Segundo a PGR, os três teriam cobrado propina em troca da liberação de recursos federais destinados a municípios, configurando corrupção passiva e organização criminosa. A acusação aponta que o grupo teria exigido R$ 1,6 milhão para liberar R$ 6,6 milhões em emendas destinadas ao município de São José de Ribamar (MA).

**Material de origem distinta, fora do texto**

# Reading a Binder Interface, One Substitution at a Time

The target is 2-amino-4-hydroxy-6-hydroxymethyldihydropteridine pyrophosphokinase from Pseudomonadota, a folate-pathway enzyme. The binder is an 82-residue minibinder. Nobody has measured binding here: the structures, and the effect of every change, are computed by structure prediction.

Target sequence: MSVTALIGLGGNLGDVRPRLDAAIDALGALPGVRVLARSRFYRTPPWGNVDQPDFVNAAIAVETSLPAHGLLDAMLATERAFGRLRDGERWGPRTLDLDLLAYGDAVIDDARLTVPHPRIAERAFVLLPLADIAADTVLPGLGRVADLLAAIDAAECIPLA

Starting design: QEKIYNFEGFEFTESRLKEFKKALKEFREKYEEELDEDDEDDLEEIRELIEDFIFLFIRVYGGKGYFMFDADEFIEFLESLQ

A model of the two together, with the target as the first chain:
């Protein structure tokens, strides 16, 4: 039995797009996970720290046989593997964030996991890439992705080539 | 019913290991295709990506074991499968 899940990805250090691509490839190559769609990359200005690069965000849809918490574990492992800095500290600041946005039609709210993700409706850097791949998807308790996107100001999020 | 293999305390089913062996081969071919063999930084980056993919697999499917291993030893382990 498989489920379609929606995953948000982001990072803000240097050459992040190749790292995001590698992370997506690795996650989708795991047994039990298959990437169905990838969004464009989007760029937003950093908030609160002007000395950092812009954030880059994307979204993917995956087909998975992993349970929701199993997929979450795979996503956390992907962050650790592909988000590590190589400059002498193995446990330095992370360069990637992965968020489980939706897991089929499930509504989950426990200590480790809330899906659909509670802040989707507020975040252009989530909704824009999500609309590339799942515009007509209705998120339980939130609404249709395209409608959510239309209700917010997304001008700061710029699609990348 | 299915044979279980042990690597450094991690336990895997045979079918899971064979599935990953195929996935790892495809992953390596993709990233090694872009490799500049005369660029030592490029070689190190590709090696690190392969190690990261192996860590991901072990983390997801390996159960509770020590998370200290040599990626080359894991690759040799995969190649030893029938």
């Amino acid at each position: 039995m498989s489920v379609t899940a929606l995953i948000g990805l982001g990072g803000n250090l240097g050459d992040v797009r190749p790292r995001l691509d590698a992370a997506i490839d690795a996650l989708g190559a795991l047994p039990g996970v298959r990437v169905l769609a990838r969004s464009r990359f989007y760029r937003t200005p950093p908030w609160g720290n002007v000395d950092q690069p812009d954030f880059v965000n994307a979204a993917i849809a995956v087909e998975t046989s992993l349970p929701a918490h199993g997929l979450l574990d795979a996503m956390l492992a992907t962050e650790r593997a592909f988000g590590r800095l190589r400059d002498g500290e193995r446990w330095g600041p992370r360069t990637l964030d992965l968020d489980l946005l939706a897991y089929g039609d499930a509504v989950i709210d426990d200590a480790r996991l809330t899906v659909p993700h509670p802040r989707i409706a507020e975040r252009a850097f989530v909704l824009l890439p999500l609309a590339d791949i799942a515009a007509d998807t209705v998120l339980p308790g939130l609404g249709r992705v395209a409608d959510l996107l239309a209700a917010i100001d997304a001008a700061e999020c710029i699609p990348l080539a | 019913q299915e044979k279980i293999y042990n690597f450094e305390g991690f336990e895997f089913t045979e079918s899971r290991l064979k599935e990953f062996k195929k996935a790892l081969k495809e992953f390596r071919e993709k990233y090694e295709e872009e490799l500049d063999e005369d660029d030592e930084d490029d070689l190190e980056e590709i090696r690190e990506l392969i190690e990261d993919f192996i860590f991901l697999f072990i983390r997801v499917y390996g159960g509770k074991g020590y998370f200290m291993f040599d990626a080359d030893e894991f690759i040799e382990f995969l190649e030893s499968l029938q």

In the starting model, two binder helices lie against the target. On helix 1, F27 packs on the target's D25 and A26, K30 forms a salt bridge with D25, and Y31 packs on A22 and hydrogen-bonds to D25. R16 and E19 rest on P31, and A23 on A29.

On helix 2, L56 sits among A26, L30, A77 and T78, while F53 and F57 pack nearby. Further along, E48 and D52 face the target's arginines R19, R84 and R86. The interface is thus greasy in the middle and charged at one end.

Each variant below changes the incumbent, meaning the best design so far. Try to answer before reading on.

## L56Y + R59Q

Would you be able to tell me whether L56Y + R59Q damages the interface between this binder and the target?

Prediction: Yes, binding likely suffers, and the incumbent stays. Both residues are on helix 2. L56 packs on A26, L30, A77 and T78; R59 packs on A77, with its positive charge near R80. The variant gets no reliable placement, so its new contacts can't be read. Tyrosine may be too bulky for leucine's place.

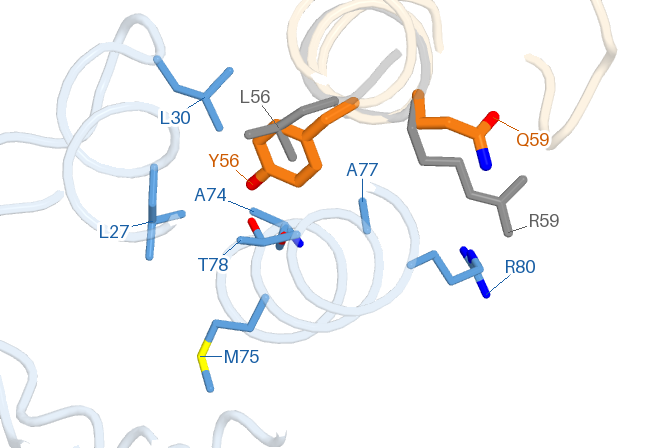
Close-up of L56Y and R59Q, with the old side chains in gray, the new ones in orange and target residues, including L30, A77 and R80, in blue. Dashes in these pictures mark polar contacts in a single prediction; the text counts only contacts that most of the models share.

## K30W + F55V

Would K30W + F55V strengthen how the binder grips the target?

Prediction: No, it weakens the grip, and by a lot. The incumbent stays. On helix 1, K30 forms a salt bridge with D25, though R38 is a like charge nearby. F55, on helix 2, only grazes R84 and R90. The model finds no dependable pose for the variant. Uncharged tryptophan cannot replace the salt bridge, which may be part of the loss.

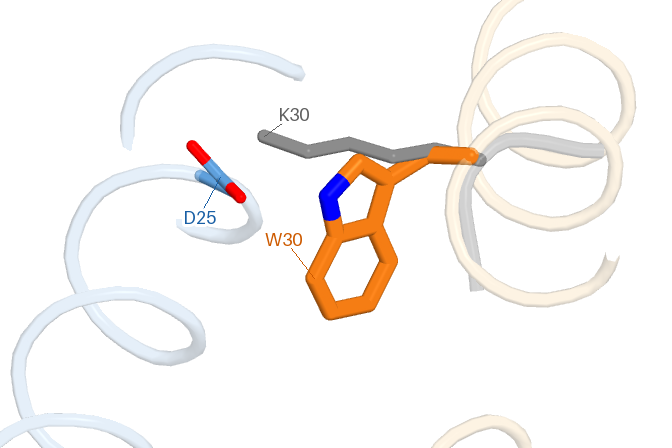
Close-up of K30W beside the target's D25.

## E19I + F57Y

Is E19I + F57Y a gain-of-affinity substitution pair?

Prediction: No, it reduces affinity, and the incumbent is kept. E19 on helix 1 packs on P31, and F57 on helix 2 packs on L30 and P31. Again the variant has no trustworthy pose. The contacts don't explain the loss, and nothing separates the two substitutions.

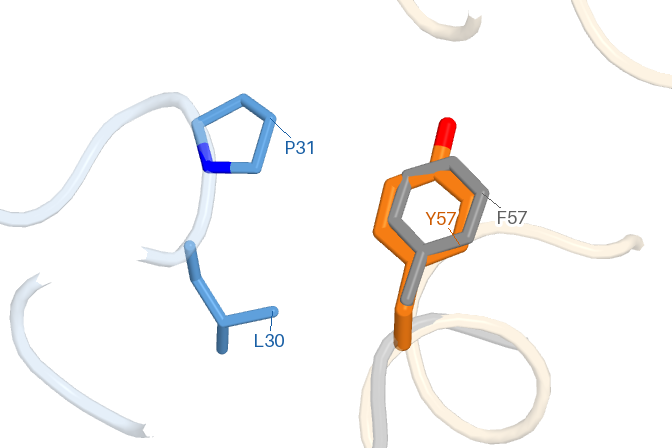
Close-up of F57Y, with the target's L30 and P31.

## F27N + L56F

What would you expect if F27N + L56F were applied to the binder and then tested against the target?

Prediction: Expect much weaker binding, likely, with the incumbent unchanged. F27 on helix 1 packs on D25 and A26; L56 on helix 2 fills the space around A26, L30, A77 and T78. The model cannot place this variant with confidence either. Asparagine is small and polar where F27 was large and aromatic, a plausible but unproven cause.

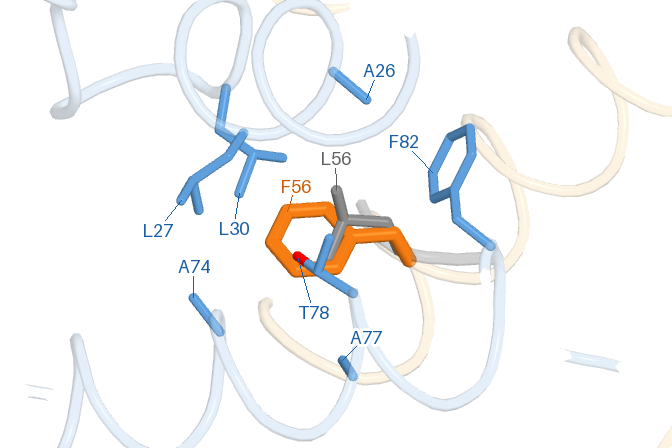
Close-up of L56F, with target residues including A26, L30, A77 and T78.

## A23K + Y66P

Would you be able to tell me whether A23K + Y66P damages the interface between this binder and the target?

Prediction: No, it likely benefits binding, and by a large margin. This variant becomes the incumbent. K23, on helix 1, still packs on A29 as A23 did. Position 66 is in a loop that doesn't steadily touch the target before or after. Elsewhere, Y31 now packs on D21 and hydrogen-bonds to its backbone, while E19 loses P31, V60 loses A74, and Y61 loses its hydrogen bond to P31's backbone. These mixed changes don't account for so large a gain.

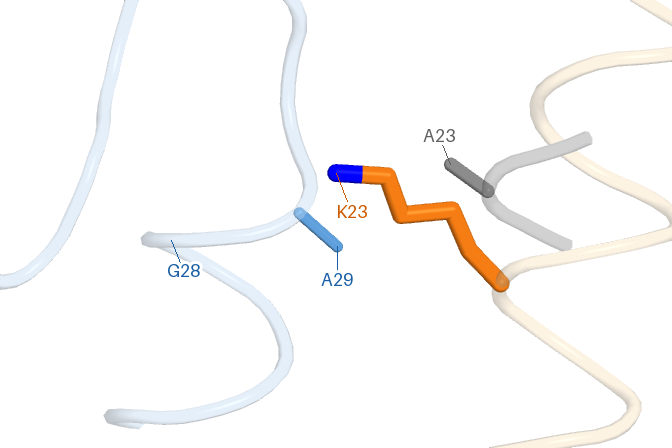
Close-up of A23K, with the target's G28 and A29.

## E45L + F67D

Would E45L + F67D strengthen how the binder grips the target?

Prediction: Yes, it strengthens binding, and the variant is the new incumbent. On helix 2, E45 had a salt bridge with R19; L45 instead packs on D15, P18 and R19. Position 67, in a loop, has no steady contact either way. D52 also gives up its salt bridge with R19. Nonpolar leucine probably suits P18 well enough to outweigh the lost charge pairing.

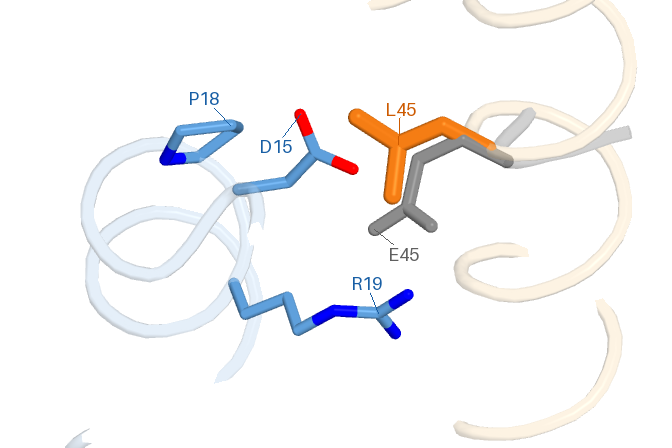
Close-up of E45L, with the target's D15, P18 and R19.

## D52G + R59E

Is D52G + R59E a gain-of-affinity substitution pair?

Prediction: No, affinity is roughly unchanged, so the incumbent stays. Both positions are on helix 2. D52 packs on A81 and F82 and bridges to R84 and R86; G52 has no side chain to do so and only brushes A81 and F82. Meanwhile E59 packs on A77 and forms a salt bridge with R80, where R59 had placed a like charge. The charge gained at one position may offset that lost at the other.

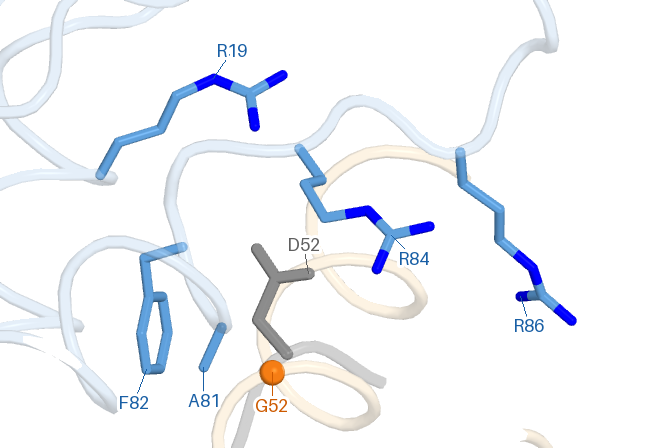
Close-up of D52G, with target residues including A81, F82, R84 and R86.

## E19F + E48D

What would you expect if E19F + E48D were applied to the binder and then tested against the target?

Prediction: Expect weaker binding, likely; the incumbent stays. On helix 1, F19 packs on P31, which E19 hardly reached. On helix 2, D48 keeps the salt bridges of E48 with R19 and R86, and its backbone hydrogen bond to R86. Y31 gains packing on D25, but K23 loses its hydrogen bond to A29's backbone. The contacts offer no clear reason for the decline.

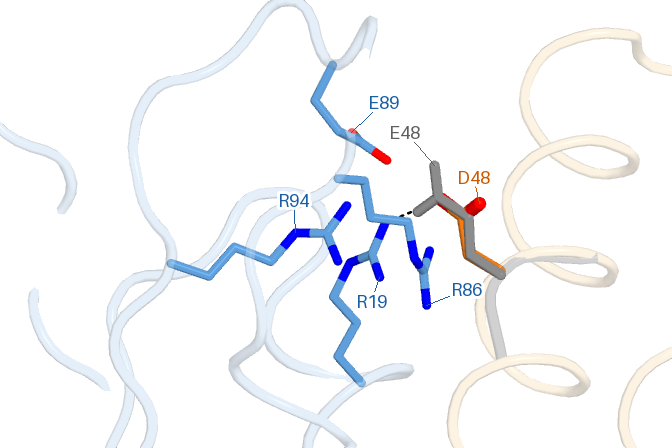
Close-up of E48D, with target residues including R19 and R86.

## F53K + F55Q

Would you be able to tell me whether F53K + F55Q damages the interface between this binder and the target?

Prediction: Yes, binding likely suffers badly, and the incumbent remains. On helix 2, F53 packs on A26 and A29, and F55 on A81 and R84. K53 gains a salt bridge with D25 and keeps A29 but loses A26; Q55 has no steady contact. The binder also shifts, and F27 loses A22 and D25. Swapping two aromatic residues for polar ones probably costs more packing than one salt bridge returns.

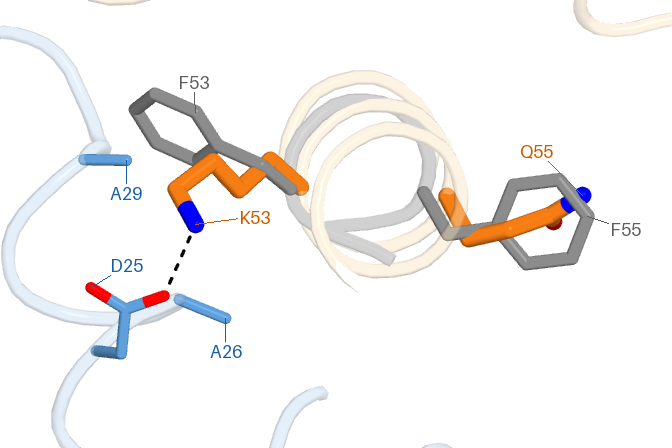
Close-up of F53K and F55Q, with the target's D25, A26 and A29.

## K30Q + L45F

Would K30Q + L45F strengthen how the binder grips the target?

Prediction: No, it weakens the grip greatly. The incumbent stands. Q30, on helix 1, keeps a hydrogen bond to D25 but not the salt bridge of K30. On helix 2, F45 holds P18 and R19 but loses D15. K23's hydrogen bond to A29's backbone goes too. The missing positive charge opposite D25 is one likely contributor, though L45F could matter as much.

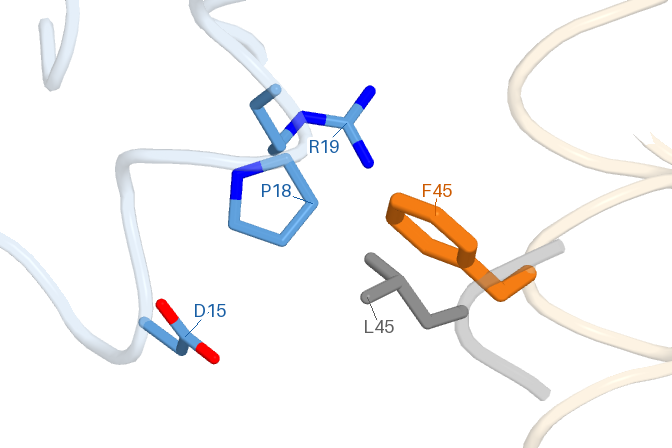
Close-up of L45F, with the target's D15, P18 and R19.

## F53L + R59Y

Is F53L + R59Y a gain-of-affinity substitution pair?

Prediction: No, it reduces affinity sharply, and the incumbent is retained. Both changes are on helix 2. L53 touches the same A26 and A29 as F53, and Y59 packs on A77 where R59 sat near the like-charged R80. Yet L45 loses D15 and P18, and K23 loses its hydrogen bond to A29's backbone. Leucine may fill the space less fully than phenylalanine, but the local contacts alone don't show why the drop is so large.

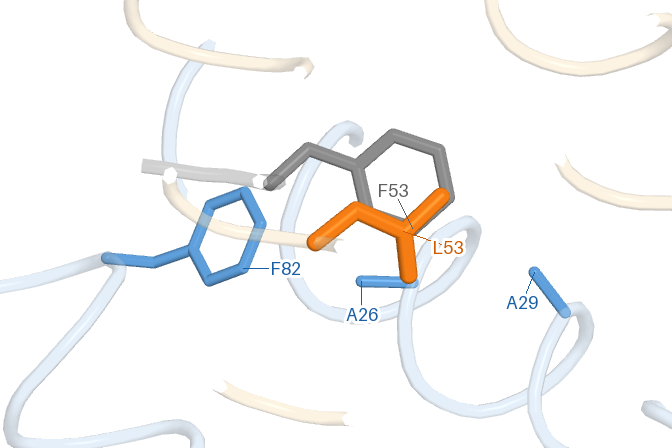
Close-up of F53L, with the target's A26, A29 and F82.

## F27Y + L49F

Além de Zanin, participarão do julgamento os ministros Alexandre de Moraes, Cármen Lúcia e Flávio Dino, atual presidente da Primeira Turma.
Origem das investigações
O caso ganhou corpo a partir de novembro de 2020, quando o então prefeito de São José de Ribamar, Eudes Sampaio, denunciou o possível esquema envolvendo valores da área da saúde. A partir daí, investigadores identificaram a atuação de uma suposta organização criminosa composta pelos parlamentares, lobistas e até um agiota — responsável por fazer a ponte financeira entre prefeitos e deputados.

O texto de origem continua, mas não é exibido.